» **ABOUT THIS EXERCISE**
Each line below from the one containing "Colleague: Modelled binding" through the one containing "Scientist: Do we" should be output exactly as it stands, and no other line should appear.

____

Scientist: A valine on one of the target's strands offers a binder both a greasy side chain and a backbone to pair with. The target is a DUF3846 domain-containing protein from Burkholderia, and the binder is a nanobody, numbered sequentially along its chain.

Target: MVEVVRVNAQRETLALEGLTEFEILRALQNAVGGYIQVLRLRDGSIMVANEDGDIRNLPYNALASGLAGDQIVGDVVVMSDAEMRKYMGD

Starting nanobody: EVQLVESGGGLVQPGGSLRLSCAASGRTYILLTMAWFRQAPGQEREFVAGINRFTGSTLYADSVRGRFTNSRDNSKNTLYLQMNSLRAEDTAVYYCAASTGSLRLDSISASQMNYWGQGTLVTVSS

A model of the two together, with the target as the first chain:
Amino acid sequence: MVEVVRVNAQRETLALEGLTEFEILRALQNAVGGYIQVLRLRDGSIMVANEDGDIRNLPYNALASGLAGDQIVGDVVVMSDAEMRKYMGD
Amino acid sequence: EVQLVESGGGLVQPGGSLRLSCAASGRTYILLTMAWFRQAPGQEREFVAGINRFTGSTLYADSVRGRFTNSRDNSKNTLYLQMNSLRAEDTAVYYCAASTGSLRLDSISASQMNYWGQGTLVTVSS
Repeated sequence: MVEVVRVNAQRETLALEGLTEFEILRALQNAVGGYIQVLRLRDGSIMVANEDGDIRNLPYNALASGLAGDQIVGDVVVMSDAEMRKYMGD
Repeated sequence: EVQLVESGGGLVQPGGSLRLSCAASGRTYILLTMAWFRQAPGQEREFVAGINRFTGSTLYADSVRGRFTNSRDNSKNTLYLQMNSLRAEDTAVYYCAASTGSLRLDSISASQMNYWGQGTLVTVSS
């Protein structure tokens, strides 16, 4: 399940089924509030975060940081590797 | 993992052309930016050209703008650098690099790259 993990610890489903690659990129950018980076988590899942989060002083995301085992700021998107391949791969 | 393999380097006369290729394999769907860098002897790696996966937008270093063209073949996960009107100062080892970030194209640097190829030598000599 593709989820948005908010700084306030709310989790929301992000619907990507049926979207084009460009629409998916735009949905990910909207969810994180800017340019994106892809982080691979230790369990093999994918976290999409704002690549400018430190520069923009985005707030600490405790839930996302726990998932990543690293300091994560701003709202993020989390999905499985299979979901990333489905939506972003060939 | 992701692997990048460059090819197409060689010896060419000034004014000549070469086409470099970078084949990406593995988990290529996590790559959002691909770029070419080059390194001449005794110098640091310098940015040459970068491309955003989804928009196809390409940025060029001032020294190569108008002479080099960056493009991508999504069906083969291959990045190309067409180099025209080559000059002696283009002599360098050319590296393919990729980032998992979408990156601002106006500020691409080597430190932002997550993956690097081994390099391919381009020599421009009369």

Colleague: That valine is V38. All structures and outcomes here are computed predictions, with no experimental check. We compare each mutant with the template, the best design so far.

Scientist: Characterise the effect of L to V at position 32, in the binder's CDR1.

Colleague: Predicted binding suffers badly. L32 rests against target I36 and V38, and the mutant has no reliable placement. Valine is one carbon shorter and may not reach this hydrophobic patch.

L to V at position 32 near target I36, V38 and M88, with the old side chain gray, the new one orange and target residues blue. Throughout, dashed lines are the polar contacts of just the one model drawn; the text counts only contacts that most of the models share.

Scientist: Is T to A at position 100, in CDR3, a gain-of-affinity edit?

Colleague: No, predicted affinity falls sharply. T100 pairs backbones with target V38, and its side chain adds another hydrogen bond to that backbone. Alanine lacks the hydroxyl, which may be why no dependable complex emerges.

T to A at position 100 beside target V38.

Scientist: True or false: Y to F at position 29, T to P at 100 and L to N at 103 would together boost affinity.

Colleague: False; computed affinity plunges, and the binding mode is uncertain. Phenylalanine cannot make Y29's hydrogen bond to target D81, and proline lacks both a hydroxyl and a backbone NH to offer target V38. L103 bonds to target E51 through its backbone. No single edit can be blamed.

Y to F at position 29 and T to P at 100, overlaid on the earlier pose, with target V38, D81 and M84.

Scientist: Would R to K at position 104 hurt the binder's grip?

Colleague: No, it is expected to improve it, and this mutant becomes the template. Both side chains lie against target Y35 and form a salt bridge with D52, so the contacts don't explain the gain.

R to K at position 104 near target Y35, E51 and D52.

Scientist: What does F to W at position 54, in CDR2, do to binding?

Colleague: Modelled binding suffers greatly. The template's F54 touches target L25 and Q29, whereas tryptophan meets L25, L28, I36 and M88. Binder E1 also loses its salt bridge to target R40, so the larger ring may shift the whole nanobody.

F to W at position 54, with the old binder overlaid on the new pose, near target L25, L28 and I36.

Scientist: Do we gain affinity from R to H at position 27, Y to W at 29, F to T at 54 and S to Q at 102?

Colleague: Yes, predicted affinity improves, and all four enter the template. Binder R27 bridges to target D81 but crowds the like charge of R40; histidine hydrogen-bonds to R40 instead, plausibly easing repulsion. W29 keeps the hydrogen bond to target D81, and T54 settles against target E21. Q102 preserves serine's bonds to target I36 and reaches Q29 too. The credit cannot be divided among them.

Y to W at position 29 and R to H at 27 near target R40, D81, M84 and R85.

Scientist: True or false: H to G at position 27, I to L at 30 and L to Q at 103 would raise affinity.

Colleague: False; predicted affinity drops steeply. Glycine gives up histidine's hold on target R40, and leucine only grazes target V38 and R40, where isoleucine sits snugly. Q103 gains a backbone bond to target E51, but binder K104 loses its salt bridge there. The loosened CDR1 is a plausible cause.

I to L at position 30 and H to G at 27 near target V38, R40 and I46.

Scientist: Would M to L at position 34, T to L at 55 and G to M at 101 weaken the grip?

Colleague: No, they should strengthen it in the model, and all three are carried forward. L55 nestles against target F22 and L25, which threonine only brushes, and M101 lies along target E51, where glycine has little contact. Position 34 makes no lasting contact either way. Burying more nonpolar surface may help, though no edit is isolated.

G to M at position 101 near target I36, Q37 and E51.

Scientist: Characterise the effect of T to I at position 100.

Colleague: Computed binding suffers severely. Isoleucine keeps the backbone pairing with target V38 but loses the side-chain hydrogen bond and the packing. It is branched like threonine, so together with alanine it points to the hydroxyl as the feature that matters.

____

» **ANSWER TO THIS TASK**
Colleague: Modelled binding suffers greatly. The template's F54 touches target L25 and Q29, whereas tryptophan meets L25, L28, I36 and M88. Binder E1 also loses its salt bridge to target R40, so the larger ring may shift the whole nanobody.

F to W at position 54, with the old binder overlaid on the new pose, near target L25, L28 and I36.

Scientist: Do we gain affinity from R to H at position 27, Y to W at 29, F to T at 54 and S to Q at 102?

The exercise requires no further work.